If you are benchmarking code in a modern, multi-tasking, multi-core, computing environment, the number of iterations required to achieve a useful benchmark goes up as the length of time of the operation to be measured goes down.
So, if you have an operation that takes ~5 seconds, you'll want, typically, 10 to 20 iterations. As long as the deviation across the iterations remains fairly constant, then your data is sound enough to draw conclusions. You'll often want to throw out the first iteration or two because the system is typically warming up caches, etc...
If you are testing something in the millisecond range, you'll want 10s of thousands of iterations. This will eliminate noise caused by other processes, etc, firing up.
Once you hit the sub-millisecond range -- 10s of nanoseconds -- you'll want millions of iterations.
Not exactly scientific, but neither is testing "in the real world" on a modern computing system.
When comparing the results, consider the difference in execution speed as percentage, not absolute. Anything less than about 5% difference is pretty close to noise.
Do you really care about statistical significance or plain old significance? Ultimately you're likely to have to form a judgement about readability vs performance - and statistical significance isn't really going to help you there.
A couple of rules of thumb I use:
Where possible, test for enough time to make you confident that little blips (like something else interrupting your test for a short time) won't make much difference. Usually I reckon 30 seconds is enough for this, although it depends on your app. The longer you test for, the more reliable the test will be - but obviously your results will be delayed :)
Running a test multiple times can be useful, but if you're timing for long enough then it's not as important IMO. It would alleviate other forms of error which made a whole test take longer than it should. If a test result looks suspicious, certainly run it again. If you see significantly different results for different runs, run it several more times and try to spot a pattern.
The fundamental question you're trying to answer is how likley is it that what you observe could have happened by chance? Is this coin fair? Throw it once: HEADS. No it's not fair it always comes down heads. Bad conclusion! Throw it 10 times and get 7 Heads, now what do you conclude? 1000 times and 700 heads?
For simple cases we can imagine how to figure out when to stop testing. But you have a slightly different situation - are you really doing a statistical analysis?
How much control do you have of your tests? Does repeating them add any value? Your computer is deterministic (maybe). Eistein's definition of insanity is to repeat something and expect a different outcome. So when you run your tests do you get repeatable answers? I'm not sure that statistical analyses help if you are doing good enough tests.
For what you're doing I would say that the first key thing is to make sure that you really are measuring what you think. Run every test for long enough that any startup or shutdown effects are hidden. Useful performance tests tend to run for quite extended periods for that reason. Make sure that you are not actually measuing the time in your test harness rather than the time in your code.

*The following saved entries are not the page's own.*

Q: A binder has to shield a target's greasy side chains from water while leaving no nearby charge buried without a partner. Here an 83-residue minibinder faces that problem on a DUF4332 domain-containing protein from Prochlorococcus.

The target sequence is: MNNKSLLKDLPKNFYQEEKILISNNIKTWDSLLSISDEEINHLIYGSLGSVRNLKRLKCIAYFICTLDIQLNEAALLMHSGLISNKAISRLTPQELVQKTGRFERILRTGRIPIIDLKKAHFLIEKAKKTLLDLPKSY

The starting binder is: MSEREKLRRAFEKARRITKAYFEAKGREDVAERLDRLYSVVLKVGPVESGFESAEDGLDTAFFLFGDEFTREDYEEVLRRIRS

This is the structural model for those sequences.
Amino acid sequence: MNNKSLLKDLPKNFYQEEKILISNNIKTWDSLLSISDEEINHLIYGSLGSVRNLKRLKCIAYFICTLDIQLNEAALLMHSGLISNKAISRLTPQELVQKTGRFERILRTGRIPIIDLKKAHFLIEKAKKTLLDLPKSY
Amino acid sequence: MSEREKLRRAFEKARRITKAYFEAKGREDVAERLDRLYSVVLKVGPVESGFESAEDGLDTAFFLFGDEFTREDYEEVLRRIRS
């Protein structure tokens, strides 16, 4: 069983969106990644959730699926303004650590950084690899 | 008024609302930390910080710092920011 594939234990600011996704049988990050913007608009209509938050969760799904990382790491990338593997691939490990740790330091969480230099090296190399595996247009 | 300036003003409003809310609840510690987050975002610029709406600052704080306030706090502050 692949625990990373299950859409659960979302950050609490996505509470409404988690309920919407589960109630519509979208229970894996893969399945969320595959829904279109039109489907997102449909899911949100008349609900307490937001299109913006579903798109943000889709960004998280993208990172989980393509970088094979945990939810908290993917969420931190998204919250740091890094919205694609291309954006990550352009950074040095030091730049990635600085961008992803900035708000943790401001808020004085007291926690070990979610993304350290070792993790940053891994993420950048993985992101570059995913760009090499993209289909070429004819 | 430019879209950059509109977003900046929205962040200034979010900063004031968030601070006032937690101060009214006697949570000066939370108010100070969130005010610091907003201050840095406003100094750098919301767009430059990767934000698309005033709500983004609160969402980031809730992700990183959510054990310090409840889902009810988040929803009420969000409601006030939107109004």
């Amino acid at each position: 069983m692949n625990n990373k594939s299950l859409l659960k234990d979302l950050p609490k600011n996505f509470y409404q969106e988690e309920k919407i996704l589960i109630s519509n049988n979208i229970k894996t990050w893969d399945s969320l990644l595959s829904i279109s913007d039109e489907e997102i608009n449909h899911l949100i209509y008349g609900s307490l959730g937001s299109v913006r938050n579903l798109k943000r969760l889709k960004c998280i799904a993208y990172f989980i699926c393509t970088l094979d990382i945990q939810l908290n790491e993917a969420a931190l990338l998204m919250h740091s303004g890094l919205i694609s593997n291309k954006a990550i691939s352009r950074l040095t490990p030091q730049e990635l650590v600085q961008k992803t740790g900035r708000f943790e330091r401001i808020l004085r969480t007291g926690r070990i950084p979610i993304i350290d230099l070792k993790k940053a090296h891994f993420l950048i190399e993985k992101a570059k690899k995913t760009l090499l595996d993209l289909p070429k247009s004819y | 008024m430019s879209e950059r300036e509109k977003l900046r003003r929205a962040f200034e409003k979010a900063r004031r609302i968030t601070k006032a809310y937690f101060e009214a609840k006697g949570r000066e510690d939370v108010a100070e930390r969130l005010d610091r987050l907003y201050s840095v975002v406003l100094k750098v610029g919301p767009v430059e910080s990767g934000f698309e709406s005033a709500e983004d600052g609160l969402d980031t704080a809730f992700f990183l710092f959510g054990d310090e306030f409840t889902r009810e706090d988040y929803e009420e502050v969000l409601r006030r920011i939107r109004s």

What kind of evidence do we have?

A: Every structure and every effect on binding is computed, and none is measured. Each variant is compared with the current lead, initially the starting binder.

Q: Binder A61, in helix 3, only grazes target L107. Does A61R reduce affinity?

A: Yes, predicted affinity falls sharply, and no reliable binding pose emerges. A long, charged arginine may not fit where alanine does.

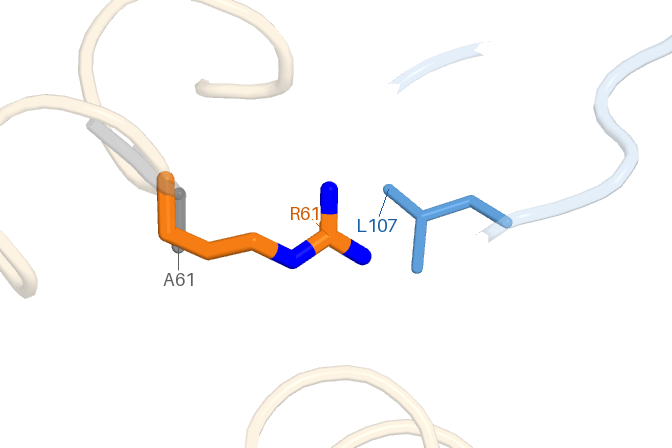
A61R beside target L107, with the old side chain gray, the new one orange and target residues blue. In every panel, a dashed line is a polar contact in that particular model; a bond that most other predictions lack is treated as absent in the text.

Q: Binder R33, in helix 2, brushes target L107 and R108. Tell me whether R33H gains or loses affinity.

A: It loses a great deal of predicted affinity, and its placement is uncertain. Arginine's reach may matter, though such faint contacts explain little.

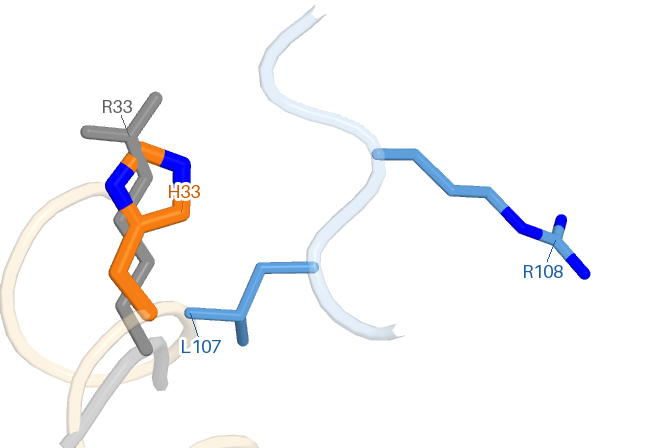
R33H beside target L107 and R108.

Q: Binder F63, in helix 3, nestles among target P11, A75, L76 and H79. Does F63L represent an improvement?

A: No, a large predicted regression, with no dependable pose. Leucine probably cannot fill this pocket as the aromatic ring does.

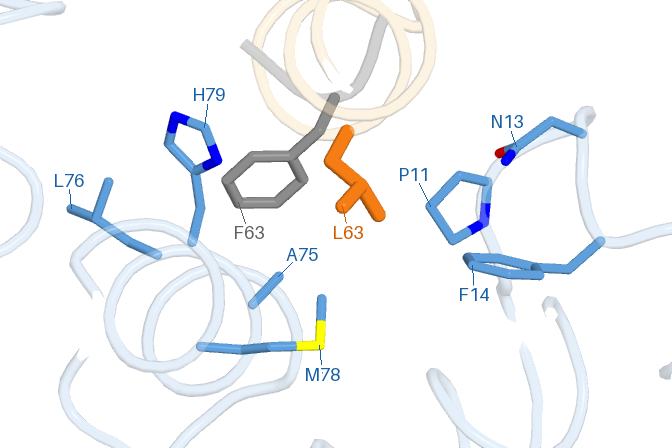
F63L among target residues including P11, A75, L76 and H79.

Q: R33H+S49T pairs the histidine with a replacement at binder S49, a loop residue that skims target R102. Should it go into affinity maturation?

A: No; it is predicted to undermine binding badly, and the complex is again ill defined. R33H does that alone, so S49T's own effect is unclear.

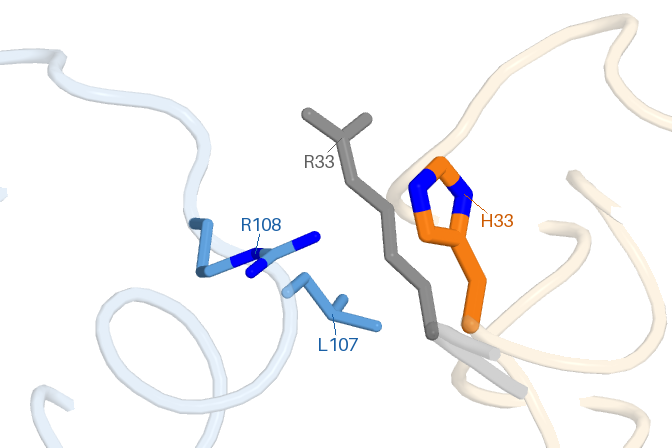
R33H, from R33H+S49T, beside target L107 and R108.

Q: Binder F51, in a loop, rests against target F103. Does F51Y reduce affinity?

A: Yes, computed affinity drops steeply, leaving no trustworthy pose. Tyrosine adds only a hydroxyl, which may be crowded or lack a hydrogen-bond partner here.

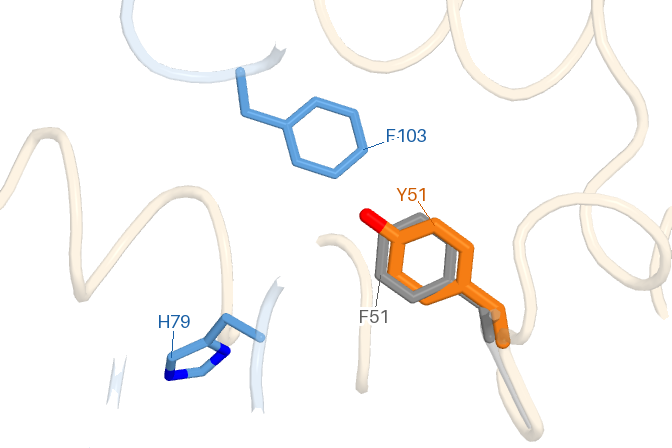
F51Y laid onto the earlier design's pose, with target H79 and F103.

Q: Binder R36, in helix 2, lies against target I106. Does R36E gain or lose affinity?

You have two primary variables: how many iterations of your method to run in one test? How many tests to run?
Wikipedia says this
In addition to expressing the
variability of a population, standard
deviation is commonly used to measure
confidence in statistical conclusions.
For example, the margin of error in
polling data is determined by
calculating the expected standard
deviation in the results if the same
poll were to be conducted multiple
times. The reported margin of error is
typically about twice the standard
deviation.
Hence if your objective is to be sure that one function is faster than another you could run a number of tests of each, compute the means and standard deviations. My expectation is that if your number of iterations within any one test is high then the standard deviation is going to be low.
If we accept that defintion of margin of error, you can see whether the two means are further apart than their total margin's of error.